There is a blog post by Matt Strassler about the structure of hadrons.
He contrasts the "conventional" picture of hadrons shown below:
with one that he considers to be more accurate:
From the second figure, one would be led to believe that there is no such thing as a "valence quark", and that the only reason we say that a proton contains two up quarks and one down quark is that (up quarks - up antiquarks) = 2 and (down quarks - down antiquarks) = 1.
Unfortunately, it appears that such a model cannot explain the difference between a glueball and a flavourless meson of equal spin. Both would simply be a fuzzy cloud of quarks and antiquarks in equal number, together with some gluons. How could we decide which one is a glueball and which one is a meson?
Do we understand the actual state of the quark and gluon fields inside a hadron well enough to give a criterion based on the field configuration that distinguishes mesons from glueballs?
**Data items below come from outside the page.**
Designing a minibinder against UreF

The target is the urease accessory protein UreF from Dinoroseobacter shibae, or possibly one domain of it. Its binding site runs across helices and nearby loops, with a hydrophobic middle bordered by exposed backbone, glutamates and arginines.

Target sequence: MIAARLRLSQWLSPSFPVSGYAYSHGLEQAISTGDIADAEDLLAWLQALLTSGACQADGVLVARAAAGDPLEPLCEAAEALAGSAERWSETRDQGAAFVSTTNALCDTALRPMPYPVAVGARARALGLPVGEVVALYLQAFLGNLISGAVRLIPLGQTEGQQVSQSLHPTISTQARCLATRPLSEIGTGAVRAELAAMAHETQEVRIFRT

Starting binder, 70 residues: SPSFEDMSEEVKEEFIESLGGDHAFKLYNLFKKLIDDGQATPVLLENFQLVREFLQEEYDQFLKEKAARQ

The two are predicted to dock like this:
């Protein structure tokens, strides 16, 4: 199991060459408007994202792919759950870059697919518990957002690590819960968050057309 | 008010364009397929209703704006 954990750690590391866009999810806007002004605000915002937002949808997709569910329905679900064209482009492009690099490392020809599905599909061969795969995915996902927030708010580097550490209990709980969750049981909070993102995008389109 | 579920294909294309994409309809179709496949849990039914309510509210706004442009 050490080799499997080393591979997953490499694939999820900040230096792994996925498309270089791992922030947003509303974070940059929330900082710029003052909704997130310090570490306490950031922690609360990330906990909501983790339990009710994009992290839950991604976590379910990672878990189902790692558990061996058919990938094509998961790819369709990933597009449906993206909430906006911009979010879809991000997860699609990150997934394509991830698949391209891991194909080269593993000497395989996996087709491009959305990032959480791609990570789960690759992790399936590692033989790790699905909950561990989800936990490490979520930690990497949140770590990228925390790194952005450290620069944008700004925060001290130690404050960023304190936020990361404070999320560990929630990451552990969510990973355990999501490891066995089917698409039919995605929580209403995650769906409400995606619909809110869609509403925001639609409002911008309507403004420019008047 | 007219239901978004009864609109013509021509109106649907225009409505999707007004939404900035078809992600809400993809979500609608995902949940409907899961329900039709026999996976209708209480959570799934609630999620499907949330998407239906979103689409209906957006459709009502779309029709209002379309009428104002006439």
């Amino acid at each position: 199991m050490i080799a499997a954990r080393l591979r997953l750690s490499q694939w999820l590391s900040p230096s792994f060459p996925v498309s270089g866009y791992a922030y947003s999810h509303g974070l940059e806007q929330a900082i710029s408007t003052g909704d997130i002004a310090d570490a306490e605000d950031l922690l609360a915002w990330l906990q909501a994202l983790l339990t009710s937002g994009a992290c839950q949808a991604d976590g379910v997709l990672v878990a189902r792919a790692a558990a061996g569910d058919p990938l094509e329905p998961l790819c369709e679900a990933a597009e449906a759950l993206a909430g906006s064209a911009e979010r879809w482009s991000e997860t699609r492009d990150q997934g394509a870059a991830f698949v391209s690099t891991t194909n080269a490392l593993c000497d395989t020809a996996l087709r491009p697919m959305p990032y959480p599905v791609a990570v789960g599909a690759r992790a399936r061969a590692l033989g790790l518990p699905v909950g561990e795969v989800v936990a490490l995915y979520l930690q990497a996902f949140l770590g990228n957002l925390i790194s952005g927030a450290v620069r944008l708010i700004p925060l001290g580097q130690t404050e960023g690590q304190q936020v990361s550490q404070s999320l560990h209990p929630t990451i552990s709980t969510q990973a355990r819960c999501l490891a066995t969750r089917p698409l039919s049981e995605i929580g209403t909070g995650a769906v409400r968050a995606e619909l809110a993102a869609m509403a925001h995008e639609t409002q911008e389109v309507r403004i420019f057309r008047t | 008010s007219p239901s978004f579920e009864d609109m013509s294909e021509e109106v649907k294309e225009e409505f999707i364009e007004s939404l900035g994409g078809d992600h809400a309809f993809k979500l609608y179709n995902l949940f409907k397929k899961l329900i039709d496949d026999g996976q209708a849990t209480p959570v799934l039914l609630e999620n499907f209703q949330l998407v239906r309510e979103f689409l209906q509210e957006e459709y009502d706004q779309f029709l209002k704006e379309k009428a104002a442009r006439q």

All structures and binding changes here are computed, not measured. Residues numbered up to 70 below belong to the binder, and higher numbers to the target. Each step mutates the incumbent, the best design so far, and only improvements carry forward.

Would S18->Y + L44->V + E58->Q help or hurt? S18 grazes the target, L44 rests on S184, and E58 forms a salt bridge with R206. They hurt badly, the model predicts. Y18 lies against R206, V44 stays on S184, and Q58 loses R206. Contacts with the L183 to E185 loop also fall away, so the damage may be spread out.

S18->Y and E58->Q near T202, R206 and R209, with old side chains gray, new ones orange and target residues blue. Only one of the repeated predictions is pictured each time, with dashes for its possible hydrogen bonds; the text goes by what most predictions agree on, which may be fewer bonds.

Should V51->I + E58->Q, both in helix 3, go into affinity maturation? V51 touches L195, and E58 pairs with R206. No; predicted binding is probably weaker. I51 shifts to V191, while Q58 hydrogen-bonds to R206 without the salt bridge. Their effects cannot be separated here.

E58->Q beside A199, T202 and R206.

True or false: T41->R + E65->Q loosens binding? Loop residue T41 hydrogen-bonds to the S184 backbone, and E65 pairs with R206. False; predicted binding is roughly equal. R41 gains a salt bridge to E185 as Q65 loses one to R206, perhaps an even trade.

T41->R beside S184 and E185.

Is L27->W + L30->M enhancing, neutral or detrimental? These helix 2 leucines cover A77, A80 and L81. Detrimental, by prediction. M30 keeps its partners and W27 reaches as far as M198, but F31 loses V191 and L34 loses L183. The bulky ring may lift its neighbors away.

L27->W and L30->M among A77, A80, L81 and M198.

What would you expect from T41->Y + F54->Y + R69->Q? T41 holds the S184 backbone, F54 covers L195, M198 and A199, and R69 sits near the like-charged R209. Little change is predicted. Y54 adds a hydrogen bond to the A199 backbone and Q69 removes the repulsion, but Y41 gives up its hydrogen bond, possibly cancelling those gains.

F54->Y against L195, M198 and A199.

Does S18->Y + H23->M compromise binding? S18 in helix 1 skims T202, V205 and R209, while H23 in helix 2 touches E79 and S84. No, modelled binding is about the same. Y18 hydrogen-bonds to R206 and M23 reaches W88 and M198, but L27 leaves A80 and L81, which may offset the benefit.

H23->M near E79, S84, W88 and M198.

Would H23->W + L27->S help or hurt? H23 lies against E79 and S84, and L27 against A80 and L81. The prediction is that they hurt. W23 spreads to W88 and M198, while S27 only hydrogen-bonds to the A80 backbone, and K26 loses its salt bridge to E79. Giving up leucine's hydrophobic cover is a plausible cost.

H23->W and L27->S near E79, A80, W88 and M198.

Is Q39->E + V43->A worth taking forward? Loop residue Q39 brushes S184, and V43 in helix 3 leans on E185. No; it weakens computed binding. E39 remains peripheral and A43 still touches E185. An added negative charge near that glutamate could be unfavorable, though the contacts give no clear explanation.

Or is that distinction purely based on experimental data? (i.e., when this particle collides with other particles it "behaves" as though there are 2 quarks inside it)
Answer
This is a good question, and the basic answer is "there is no rigorous difference" (which is the main problem with experimental efforts to identify glueballs).
1) Electrically charged states, or neutral particles that are part of an isospin multiplet are clearly mesons. This means your question can be narrowed down to distinguishing isospin singlet mesons from glueballs.
2) Historically, what people tried to do is find states that are "unusual" in some way. States that do not fit into the quark model classification, states that are preferentially produced in "gluon rich" environments, like $J/\psi$ decays, or states with unusual decay patterns. (This has not led to an unambiguous discovery).
3) A more modern method is to look for isosinglets, and then try to match a lattice QCD calculation to the observed spectrum. On the lattice you can check whether a given states preferentially couples to $\bar{q}q$ or $G_{\mu\nu}G^{\mu\nu}$ operators. This is an ongoing effort.
4) On the lattice you can also study the dependence of isosinglet masses on the quark masses. If the masses are infinite then all states are glueballs. As you reduce the quark masses new states appear that at large mass scale linearly with $m_q$. These are mesons. Now you can try to follow the mesons to the physical point (this is not so straightforward because of level crossing and miixng).